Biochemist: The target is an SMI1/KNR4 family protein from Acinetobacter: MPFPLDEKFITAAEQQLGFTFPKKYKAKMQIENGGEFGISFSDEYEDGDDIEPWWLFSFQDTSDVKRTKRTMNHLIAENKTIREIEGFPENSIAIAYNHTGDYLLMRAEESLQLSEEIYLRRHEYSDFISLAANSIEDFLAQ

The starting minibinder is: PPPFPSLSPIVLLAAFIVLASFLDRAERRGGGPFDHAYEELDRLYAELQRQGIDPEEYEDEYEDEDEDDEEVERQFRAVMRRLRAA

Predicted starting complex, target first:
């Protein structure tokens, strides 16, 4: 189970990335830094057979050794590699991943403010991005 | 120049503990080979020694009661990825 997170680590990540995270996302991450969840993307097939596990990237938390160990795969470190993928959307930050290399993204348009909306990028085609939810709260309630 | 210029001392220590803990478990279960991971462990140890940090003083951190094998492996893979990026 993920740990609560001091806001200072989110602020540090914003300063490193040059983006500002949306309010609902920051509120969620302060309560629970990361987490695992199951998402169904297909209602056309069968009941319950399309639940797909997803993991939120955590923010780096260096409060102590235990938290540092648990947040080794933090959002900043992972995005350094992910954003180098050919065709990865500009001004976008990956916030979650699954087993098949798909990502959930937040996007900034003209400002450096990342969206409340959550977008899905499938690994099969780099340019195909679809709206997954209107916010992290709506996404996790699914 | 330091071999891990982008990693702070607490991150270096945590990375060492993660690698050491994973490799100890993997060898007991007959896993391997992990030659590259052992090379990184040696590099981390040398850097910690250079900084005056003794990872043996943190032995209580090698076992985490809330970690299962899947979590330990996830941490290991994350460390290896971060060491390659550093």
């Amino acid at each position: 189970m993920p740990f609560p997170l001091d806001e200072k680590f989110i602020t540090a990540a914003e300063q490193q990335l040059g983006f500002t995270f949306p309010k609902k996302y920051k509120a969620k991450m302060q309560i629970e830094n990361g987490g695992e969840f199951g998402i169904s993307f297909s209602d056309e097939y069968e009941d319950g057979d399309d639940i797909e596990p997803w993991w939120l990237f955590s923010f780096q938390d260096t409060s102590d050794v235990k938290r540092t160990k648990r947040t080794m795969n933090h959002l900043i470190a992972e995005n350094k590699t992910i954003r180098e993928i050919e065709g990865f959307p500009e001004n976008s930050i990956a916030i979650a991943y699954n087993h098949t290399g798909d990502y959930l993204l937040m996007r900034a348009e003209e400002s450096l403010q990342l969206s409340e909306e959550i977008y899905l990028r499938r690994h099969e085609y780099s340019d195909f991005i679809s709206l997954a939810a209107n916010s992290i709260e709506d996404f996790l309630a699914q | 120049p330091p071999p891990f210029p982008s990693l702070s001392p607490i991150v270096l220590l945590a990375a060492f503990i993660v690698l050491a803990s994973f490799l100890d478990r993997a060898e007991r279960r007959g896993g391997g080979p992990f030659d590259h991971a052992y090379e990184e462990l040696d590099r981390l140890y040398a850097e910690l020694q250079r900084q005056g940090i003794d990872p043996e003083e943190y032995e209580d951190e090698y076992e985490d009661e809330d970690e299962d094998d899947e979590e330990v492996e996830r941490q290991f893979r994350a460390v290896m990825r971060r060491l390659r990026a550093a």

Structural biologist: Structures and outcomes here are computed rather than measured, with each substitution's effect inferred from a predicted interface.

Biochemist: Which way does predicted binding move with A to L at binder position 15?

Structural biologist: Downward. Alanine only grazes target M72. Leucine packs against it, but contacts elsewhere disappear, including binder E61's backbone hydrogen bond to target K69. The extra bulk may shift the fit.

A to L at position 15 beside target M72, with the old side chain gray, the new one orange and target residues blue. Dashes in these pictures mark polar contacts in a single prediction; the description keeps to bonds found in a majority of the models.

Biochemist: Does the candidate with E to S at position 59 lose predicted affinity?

^^^^^^^^

◆ **YOUR OBJECTIVE**: Looking at the listing above, which lines hold "biologist"? Copy every such line.

◆ **EXERCISE SOLUTION**:
Structural biologist: Structures and outcomes here are computed rather than measured, with each substitution's effect inferred from a predicted interface.
Structural biologist: Downward. Alanine only grazes target M72. Leucine packs against it, but contacts elsewhere disappear, including binder E61's backbone hydrogen bond to target K69. The extra bulk may shift the fit.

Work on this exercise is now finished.